What are the pros and the cons in pooling and sharing clinically relevant genomic information?
Nature Editorial – 21 June 2016
When doctors in Ottawa saw a child with an unusual developmental disorder last year, they were stumped. Their patient had an abnormally small head and face and had been slow to develop. They sequenced the child’s genome hoping to find a genetic explanation, but came up with too many possible candidate genes to pinpoint a likely culprit. This still happens a lot in medicine: people with rare problems go undiagnosed. And that’s one reason behind a big push in science in recent years — the pooling and sharing of clinically relevant information.
In the Ottawa case, the doctors got lucky. They were able to search a database that contained information about other patients with undiagnosed diseases, and when they did so they found a second person with similar symptoms — and an identical mutation in one gene, EFTUD2. The finding allowed the Ottawa doctors to diagnose their patient with a disease called mandibulofacial dysostosis with microcephaly, and to begin to understand why mutations in EFTUD2 cause the disease’s symptoms.
That’s the upside of the new era of data sharing. But there is a possible downside too: invasion of privacy. Massive genetic studies in countries such as the United States, Qatar, Saudi Arabia and Brazil are collecting genetic data on millions of people, so there is a chance that a person’s identity could be dragged from those data — especially if they are linked to clinical information, such as medical history. The risk is that someone who volunteers their DNA could see their medical problems opened to public scrutiny.

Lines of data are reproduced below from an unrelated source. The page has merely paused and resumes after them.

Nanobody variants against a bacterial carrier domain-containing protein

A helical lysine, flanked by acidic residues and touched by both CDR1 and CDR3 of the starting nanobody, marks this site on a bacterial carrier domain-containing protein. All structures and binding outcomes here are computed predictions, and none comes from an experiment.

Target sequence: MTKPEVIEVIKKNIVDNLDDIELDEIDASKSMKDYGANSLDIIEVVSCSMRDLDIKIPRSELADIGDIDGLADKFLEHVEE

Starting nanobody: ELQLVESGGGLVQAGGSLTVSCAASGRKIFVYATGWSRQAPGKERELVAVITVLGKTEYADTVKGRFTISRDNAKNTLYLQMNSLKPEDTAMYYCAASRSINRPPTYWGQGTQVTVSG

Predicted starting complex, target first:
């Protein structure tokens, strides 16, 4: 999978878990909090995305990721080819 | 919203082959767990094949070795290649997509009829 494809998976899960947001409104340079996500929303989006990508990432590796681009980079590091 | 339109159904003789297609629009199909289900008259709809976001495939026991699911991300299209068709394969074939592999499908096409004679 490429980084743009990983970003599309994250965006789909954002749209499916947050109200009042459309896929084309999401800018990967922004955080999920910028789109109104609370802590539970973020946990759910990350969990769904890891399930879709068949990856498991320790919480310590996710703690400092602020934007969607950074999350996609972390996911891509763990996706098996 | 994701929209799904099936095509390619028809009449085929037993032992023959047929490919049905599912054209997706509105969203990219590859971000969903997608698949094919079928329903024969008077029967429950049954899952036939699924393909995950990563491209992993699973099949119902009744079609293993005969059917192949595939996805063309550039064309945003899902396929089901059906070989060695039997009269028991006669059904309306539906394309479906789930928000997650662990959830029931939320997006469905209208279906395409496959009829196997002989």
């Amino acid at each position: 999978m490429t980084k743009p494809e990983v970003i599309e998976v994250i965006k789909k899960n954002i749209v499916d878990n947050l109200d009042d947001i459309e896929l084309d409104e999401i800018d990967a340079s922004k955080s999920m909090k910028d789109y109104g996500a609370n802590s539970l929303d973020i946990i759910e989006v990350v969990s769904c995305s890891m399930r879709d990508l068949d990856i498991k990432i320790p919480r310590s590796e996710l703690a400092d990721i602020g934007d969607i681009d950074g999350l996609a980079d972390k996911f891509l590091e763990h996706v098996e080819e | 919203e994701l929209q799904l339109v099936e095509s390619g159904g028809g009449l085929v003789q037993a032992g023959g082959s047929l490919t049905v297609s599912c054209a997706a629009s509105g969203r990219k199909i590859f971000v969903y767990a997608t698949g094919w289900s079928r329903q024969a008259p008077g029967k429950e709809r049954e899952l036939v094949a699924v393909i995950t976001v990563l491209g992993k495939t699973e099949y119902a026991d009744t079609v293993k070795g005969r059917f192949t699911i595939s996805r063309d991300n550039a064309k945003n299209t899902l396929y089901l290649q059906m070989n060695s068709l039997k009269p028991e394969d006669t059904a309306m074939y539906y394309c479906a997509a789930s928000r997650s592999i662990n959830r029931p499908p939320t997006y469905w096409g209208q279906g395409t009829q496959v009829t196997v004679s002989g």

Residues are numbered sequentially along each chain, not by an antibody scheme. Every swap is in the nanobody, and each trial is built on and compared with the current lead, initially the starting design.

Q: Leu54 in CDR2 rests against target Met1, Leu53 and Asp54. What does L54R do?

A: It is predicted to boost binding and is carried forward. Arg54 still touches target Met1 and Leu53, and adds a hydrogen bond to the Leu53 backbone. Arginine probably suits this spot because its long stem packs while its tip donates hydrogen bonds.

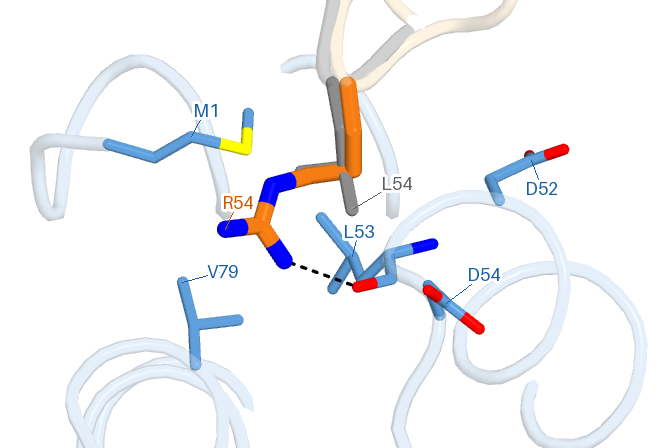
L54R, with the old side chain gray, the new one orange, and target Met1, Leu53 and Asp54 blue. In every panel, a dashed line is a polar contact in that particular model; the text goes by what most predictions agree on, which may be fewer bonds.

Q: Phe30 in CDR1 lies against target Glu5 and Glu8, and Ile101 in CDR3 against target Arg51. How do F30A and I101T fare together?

This is a legitimate concern for many researchers, and is one reason why data sharing is easier said than done. Others include the lingering sense of ownership, and the career benefits offered to those who have privileged access. Those concerns relate to the standard model of data sharing, in which different groups of scientists deposit their results into centralized databases. This model has had some success, but researchers have already encountered problems, such as how to grant and control access to the pooled information.
Pooling it in the first place becomes more difficult as the data sets get larger and the underlying techniques more varied. Imagine the difficulty of finding a specific book by gathering all the contents of a dozen different national libraries and then devising a way to integrate the numerous ways in which they are filed, tracked, recorded and made available. It would be much easier to ask each library whether it holds that book. What if data sharing in science could go the same way?